I’ll give you a great example of how you can make this happen - Worcestershire and Bromsgrove knew they could work together to be more efficient. They co-located county and district offices, the library, job centre plus, everything including the kitchen sinks. Capital receipts in the region of 3.5 million paid for this transformation - and now Bromsgrove also has a town-centre that’s not stuffed full of council offices.

By allowing cash from asset sales - to directly cover the cost of transformation activities - there can be no more excuses to delay modernisation.

The Council Asset Programme is now open to local authorities - where up to £40,000 is available to kick-start your savings and build more homes and jobs.

If that’s not enough encouragement, then the Transparency Code will really shine a light on those clinging to wasteful assets.

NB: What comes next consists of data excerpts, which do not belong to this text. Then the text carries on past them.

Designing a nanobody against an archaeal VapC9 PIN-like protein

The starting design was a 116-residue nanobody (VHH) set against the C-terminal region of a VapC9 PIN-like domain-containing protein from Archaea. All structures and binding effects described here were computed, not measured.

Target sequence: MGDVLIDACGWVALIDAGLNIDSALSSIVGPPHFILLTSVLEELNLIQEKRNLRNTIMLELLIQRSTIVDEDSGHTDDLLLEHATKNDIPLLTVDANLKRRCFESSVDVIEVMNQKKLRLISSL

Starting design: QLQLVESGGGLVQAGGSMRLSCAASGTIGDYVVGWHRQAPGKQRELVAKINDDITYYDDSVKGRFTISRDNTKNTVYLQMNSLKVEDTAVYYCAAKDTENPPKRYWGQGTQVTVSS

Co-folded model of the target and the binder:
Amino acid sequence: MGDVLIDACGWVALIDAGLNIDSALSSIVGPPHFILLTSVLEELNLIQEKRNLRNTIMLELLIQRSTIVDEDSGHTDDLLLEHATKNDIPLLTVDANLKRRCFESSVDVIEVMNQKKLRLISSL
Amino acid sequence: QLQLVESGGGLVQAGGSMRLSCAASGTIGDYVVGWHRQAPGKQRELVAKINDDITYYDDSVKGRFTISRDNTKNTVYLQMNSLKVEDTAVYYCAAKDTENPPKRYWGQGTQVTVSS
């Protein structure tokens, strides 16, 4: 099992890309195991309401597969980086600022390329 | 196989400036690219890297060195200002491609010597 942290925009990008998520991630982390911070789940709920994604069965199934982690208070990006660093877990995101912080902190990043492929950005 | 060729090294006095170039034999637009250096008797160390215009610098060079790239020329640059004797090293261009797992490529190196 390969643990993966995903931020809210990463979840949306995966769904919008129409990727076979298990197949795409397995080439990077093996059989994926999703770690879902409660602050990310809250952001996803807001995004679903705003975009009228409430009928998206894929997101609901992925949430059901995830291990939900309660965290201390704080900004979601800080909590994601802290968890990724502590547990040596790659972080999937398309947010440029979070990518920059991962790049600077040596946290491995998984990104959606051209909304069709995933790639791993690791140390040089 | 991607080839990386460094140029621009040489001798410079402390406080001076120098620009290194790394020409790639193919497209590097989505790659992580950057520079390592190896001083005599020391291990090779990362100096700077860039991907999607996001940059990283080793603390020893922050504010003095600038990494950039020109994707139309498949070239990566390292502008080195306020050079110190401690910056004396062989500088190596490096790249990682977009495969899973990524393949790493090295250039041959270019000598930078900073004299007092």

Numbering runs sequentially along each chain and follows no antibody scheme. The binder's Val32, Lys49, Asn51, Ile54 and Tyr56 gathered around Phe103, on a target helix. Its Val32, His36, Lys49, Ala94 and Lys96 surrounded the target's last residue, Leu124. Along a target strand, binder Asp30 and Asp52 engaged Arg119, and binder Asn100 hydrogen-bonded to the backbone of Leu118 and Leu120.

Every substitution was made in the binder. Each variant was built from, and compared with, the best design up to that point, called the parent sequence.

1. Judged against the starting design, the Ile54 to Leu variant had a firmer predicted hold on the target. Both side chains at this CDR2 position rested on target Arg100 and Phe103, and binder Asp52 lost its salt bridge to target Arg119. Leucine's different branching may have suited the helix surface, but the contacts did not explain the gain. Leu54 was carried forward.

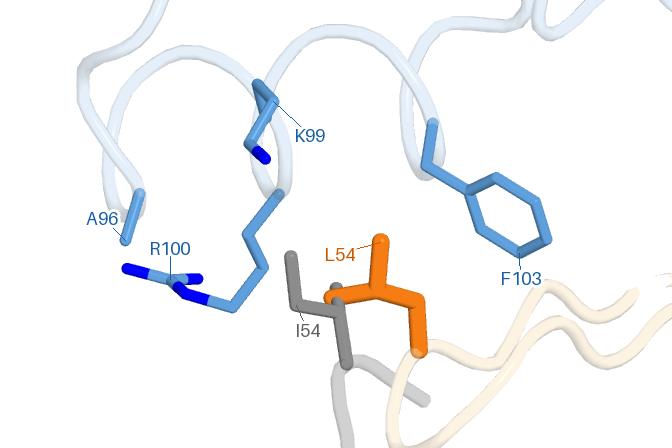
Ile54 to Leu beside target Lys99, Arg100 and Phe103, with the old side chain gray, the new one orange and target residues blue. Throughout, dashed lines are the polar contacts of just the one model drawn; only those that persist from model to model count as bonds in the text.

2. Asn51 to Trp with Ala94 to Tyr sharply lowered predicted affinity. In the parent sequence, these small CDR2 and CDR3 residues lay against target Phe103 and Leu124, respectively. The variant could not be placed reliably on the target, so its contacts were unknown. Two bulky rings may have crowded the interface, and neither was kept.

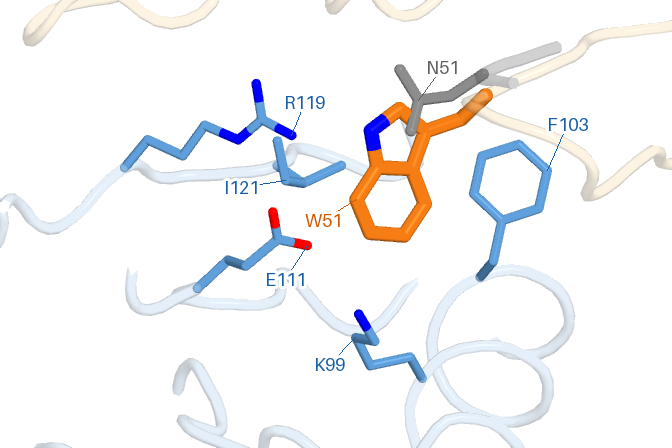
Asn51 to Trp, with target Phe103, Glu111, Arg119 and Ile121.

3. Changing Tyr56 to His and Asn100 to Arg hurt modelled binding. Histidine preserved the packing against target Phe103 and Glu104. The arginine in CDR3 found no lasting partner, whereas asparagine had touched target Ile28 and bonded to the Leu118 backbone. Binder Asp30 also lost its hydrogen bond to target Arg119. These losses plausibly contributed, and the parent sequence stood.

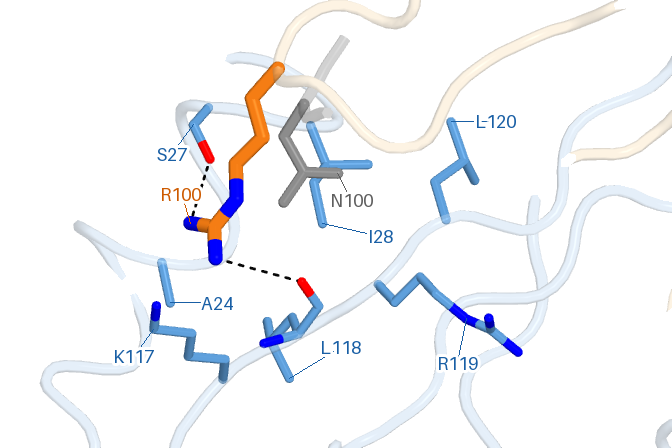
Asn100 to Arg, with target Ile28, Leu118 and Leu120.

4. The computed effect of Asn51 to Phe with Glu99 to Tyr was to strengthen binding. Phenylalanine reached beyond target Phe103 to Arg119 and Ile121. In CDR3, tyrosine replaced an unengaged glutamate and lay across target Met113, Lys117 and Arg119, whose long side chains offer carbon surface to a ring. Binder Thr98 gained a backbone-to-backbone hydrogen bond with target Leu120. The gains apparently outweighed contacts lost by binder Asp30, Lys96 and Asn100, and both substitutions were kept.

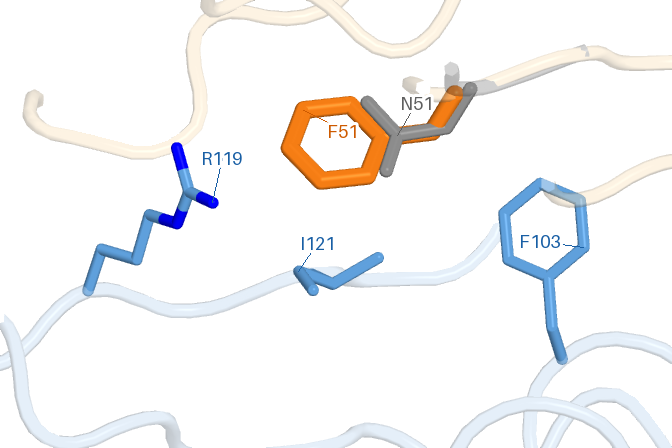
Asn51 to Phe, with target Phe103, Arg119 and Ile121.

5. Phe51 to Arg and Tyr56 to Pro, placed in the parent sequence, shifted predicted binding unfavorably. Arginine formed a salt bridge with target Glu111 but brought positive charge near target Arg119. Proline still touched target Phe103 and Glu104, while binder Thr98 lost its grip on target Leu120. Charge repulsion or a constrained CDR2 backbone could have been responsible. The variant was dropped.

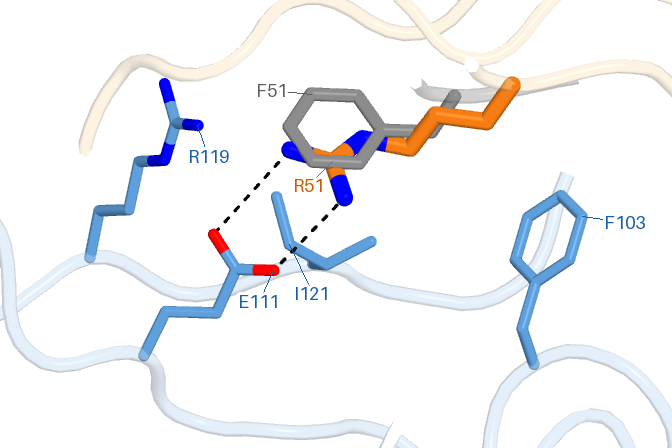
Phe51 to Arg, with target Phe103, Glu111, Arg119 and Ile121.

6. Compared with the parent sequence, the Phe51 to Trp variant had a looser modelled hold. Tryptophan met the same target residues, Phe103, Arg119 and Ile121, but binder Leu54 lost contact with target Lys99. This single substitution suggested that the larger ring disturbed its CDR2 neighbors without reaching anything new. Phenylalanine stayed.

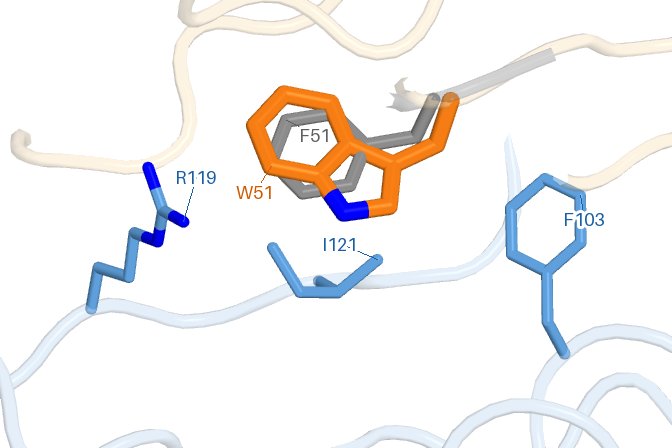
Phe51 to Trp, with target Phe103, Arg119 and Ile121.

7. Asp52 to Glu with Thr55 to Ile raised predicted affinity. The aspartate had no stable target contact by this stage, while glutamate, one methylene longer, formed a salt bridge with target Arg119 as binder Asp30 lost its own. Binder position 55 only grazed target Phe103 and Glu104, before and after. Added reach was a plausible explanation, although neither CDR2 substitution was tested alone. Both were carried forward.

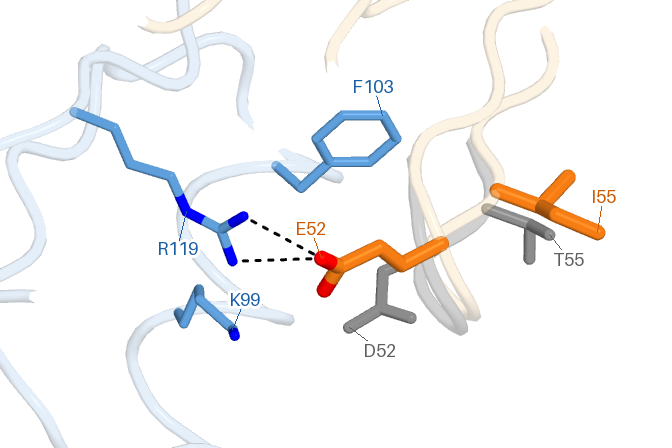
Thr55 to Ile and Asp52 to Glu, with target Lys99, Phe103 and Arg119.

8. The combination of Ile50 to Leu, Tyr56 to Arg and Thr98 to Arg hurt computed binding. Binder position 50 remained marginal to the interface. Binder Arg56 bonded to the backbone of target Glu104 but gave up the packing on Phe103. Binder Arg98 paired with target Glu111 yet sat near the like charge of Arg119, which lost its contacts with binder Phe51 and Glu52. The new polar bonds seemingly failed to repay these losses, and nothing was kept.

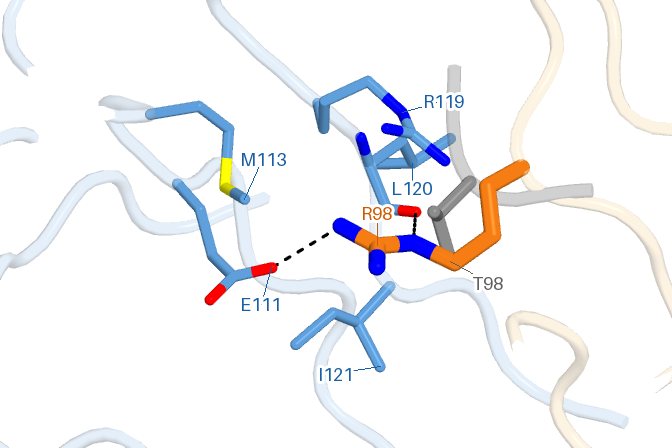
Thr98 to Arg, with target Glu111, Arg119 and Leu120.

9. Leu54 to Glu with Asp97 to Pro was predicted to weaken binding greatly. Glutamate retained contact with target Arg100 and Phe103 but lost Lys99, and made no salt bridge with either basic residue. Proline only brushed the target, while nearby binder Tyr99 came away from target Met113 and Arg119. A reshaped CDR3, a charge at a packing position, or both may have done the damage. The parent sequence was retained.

Empty or unprofitable office space or redundant brownfield land that you own - things that the taxpayer shouldn’t be footing the bill for - will be published for all to see.

Housing and brownfield

Savings aren’t just about stripping away though, they are about building up, too.

The UK needs more homes, there is no denying that fact. By building more homes for our communities, you’ll get more money thanks to the New Homes Bonus.

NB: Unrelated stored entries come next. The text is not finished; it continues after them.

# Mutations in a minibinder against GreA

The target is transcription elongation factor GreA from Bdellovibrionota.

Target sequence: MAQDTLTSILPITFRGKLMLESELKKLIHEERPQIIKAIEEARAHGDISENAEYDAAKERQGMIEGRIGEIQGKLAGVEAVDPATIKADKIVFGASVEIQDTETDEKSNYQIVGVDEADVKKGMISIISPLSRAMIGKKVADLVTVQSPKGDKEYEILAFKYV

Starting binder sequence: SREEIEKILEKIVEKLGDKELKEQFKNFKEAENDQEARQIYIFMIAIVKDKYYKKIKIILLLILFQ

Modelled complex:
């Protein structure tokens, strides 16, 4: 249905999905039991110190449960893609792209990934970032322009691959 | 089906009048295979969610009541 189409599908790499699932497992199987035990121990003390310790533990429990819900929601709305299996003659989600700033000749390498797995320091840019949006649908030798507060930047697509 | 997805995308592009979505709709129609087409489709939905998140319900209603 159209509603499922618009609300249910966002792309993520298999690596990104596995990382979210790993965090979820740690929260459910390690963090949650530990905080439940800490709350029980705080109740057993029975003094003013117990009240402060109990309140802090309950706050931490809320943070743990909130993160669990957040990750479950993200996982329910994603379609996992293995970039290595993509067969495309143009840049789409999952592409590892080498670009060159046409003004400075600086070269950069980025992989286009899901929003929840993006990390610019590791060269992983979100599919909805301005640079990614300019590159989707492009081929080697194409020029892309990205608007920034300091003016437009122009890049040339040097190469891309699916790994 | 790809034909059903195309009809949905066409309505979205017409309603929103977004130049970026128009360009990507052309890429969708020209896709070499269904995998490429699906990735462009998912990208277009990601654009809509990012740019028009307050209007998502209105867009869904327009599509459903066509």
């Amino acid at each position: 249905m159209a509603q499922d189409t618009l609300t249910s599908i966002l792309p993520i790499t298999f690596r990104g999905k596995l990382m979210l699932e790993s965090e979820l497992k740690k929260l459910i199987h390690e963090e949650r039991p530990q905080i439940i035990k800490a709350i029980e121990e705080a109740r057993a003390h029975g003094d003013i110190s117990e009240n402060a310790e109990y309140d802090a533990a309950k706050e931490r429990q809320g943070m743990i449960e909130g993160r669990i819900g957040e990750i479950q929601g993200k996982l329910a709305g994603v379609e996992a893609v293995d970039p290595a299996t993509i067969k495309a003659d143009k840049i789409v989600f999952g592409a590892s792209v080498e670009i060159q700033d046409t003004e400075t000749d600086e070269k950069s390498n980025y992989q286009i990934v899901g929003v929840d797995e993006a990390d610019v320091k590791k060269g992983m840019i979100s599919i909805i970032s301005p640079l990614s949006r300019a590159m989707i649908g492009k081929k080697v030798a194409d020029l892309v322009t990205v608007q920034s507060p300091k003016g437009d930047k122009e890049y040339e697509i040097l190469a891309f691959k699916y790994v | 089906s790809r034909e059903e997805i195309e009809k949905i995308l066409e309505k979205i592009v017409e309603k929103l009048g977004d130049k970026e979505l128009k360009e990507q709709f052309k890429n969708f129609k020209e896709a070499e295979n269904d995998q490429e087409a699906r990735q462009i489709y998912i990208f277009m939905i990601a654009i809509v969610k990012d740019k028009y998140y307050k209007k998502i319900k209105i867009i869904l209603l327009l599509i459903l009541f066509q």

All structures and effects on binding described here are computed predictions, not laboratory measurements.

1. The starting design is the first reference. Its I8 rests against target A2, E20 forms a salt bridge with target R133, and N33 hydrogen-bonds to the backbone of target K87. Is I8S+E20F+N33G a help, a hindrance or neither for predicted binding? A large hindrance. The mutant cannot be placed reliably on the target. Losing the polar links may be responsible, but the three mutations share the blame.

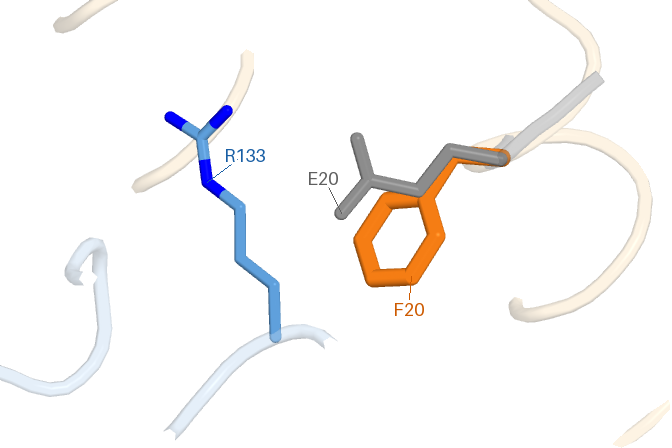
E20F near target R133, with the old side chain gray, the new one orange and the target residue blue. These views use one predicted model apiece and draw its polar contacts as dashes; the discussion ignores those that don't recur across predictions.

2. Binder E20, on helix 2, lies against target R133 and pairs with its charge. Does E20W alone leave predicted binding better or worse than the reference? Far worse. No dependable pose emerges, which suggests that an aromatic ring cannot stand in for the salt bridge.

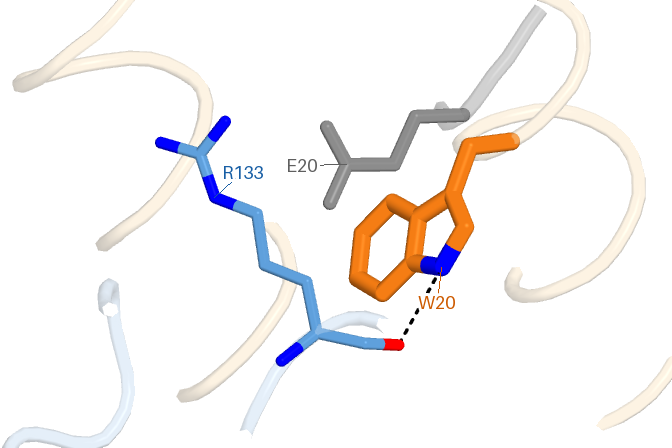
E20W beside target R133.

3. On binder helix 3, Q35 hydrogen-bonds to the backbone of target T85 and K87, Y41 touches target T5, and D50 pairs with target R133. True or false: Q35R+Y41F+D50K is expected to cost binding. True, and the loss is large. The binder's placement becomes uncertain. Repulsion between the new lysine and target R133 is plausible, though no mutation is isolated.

Since 2011, over £2 billion of New Homes Bonus has been allocated. That’s money for growing communities to use as they see fit - whether that’s building more doctors surgeries or schools or making improvements to road and rail.

If you aren’t sure where to start, then why not consult your planning colleagues? They will point you towards how much land is available to sell to developers and house builders.

We estimate there is enough suitable brownfield land to build up to 200,000 new homes. Currently, that land is yielding nowhere near as much as it could for taxpayers.

And by selling what you don’t need, you’ll be killing 2 birds with 1 stone - getting cash for land, and cash for house building.

This ambition is supported by the creation of new Housing Zones - where £400 million of funding has been directed to remove planning blockades to support the development of new communities.

Summary

It seems simple doesn’t it? Don’t spend what you haven’t got. Don’t waste the taxes you don’t need to have.

You have so many avenues open to you - without doffing your cap and begging from central government. You no longer need to do that. You have already shown that this is not an impossible task.

What I suggest is that you carry on thinking outside of the box - stop looking towards Whitehall for all the answers - and make local government the guardians of the public purse.

It is, after all, elementary my dear CIPFA.